* **Material for the task**
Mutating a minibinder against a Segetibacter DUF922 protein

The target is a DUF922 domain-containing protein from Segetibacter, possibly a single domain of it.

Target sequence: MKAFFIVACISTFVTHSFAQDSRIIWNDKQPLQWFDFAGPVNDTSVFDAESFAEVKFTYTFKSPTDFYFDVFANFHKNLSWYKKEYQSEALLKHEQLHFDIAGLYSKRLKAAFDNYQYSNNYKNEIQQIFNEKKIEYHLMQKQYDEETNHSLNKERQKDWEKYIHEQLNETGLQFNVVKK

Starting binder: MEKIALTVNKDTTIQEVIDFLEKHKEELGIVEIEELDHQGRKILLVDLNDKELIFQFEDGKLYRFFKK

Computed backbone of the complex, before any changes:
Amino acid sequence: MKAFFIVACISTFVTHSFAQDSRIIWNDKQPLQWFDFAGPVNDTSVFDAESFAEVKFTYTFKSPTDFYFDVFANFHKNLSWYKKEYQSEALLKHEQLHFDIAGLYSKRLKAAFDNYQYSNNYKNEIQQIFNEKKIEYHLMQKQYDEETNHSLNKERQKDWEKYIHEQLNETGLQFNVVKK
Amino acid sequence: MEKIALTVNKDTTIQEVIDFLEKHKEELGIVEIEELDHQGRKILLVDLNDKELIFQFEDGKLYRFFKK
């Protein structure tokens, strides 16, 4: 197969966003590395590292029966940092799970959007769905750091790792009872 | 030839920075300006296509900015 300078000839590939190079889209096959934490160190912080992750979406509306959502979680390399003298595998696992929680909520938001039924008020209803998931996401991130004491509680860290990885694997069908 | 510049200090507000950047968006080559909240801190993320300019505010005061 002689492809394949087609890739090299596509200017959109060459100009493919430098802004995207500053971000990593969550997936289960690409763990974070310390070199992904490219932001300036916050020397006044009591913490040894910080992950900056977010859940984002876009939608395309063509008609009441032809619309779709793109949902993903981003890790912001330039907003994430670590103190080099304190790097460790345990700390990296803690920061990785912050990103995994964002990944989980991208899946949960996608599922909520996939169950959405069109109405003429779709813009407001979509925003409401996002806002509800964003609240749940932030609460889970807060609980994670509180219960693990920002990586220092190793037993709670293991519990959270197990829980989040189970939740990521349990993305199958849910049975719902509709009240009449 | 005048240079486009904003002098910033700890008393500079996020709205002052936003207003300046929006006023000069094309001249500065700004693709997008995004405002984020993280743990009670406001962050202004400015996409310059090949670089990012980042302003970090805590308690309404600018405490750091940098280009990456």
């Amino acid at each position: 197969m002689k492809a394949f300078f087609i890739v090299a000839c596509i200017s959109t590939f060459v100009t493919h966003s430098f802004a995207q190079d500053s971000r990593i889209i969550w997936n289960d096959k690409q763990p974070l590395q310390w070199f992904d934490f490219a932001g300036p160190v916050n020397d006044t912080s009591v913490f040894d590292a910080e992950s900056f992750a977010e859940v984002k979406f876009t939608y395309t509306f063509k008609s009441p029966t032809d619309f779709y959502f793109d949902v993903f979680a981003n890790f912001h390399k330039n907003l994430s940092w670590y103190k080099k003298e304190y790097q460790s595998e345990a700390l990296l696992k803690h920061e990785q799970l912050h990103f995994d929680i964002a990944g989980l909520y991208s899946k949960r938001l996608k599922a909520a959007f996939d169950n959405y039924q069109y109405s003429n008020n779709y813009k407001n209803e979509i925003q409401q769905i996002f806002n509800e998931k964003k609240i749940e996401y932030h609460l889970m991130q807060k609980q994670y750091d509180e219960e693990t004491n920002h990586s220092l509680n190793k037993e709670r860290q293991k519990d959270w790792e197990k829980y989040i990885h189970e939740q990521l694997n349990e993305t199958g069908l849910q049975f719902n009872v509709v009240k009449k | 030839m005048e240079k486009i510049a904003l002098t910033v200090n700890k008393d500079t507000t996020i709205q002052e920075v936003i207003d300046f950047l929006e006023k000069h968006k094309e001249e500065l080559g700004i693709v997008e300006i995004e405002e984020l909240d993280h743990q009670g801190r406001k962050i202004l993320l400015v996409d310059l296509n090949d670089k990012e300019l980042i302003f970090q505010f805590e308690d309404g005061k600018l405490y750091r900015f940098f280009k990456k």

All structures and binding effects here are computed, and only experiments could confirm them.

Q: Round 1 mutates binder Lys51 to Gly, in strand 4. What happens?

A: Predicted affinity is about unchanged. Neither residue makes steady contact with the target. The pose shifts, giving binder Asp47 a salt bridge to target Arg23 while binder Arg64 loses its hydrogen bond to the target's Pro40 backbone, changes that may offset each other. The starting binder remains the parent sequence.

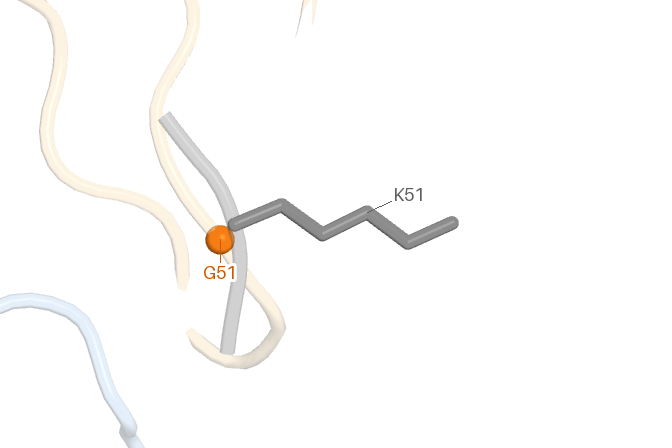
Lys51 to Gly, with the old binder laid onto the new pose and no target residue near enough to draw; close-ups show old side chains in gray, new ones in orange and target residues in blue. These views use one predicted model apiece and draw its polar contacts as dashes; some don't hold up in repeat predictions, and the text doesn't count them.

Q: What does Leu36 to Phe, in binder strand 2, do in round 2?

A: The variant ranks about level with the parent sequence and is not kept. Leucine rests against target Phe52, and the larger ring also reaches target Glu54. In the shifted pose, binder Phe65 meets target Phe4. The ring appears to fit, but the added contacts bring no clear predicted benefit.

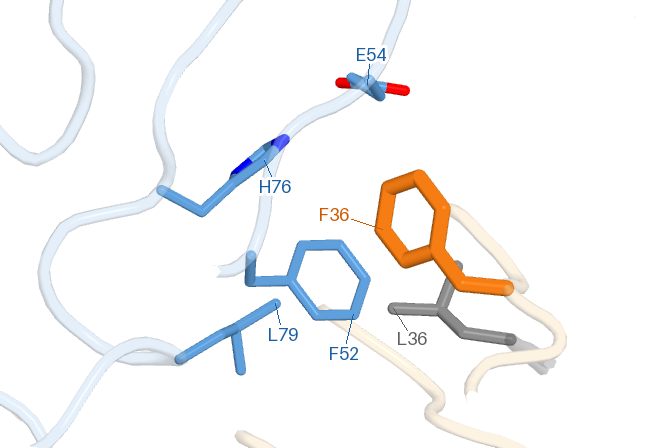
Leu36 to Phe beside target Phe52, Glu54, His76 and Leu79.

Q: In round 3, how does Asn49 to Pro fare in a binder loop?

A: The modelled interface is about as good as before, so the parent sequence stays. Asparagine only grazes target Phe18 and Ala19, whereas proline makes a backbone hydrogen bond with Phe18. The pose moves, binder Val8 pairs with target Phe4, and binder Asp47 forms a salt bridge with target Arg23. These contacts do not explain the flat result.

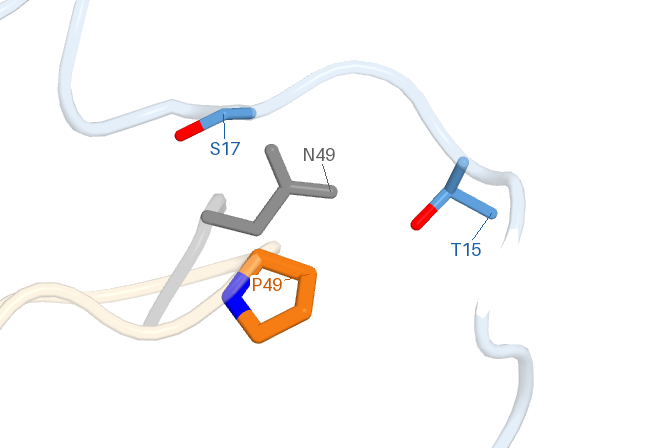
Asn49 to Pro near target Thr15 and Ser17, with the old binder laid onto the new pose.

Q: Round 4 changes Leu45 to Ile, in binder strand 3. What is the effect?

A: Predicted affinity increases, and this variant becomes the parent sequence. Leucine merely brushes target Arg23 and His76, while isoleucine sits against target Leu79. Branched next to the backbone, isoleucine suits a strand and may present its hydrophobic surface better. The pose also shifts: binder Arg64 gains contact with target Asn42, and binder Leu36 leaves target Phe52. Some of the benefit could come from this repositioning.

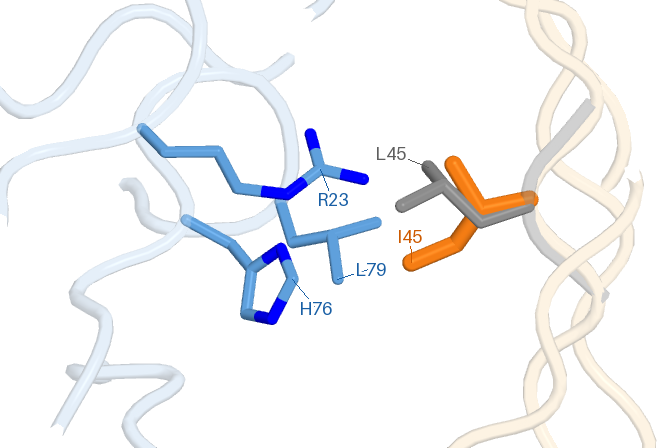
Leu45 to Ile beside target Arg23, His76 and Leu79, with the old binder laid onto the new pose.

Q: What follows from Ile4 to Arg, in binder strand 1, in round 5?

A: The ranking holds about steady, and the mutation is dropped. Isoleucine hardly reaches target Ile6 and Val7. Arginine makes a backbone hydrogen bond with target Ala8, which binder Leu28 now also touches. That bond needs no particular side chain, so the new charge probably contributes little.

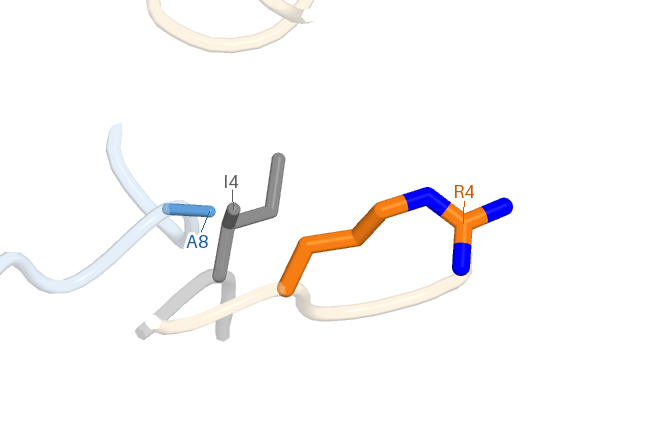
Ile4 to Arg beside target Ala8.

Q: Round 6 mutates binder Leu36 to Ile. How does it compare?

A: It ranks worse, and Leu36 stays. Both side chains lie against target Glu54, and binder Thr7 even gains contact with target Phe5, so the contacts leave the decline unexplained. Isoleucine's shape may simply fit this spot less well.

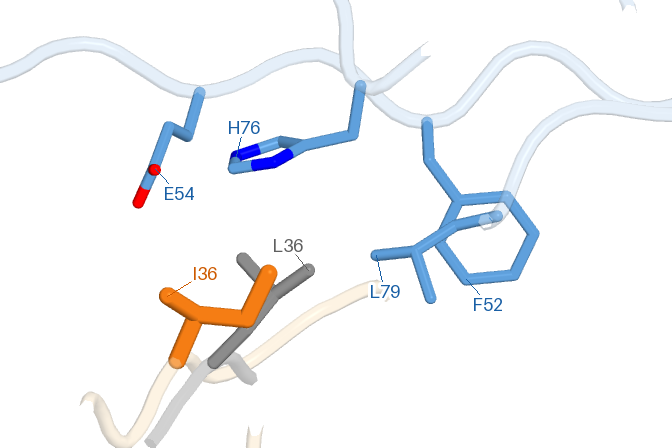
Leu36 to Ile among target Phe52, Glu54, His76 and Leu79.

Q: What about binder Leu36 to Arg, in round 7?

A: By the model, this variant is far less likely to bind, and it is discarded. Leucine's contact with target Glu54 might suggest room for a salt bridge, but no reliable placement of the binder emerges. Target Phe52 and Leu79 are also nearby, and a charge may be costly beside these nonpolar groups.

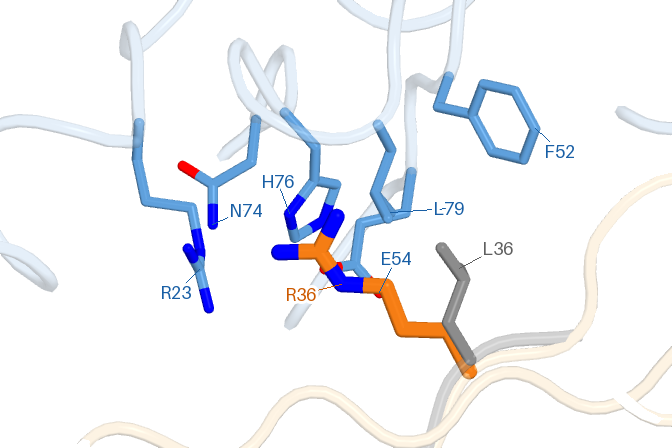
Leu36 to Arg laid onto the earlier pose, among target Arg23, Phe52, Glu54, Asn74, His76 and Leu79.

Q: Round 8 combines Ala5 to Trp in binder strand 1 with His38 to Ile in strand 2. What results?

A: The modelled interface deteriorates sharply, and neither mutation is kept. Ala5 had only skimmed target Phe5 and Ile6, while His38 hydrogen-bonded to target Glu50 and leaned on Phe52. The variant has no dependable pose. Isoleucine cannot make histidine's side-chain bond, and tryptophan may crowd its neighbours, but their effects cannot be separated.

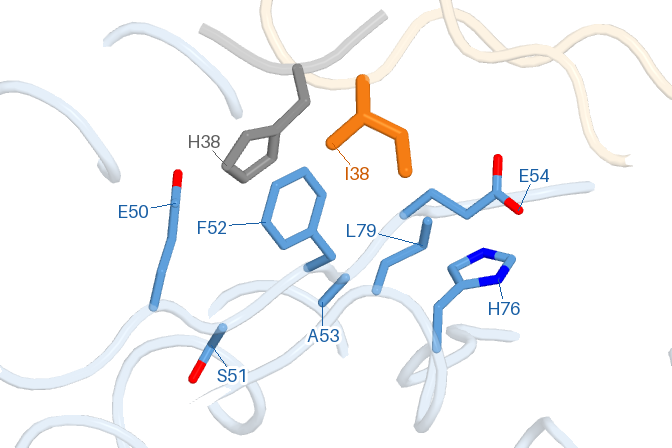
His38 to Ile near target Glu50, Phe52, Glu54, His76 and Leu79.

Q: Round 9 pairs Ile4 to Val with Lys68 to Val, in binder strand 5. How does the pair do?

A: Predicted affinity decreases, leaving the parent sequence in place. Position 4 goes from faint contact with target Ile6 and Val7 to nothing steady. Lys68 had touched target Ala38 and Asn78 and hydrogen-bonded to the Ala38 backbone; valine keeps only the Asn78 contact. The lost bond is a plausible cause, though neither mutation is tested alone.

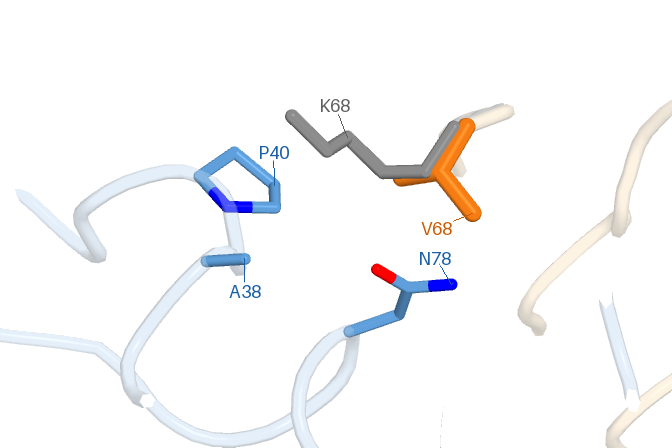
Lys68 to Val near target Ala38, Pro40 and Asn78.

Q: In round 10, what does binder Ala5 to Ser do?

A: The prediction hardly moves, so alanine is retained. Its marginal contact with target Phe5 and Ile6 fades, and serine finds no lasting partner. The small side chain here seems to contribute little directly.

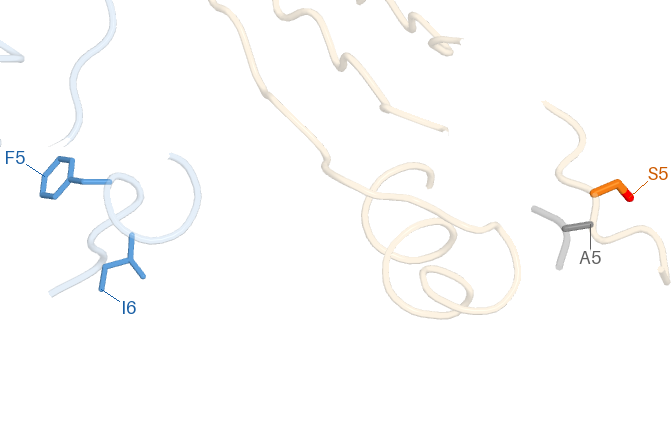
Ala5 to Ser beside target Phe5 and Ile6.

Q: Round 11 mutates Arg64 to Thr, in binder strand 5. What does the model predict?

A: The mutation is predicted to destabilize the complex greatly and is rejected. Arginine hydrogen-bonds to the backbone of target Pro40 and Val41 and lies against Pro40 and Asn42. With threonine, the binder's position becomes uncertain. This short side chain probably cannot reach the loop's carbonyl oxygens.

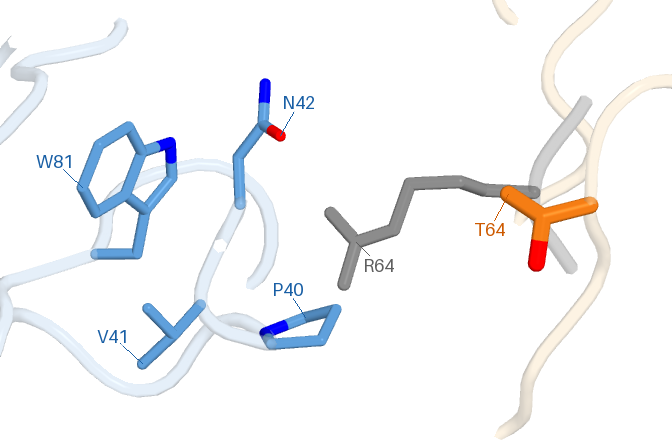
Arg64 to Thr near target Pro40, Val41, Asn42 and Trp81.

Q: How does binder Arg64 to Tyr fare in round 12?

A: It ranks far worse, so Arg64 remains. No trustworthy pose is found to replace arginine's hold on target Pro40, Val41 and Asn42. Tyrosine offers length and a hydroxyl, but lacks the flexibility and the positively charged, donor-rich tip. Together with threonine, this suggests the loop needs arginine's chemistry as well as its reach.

* **Exercise brief**
When you reach the line with "A: The ranking" in the records above, begin repeating the lines exactly, and stop after the line with "Q: What about". Skip all pictures.

* **Answer box**
A: The ranking holds about steady, and the mutation is dropped. Isoleucine hardly reaches target Ile6 and Val7. Arginine makes a backbone hydrogen bond with target Ala8, which binder Leu28 now also touches. That bond needs no particular side chain, so the new charge probably contributes little.

Ile4 to Arg beside target Ala8.

Q: Round 6 mutates binder Leu36 to Ile. How does it compare?

A: It ranks worse, and Leu36 stays. Both side chains lie against target Glu54, and binder Thr7 even gains contact with target Phe5, so the contacts leave the decline unexplained. Isoleucine's shape may simply fit this spot less well.

Leu36 to Ile among target Phe52, Glu54, His76 and Leu79.

Q: What about binder Leu36 to Arg, in round 7?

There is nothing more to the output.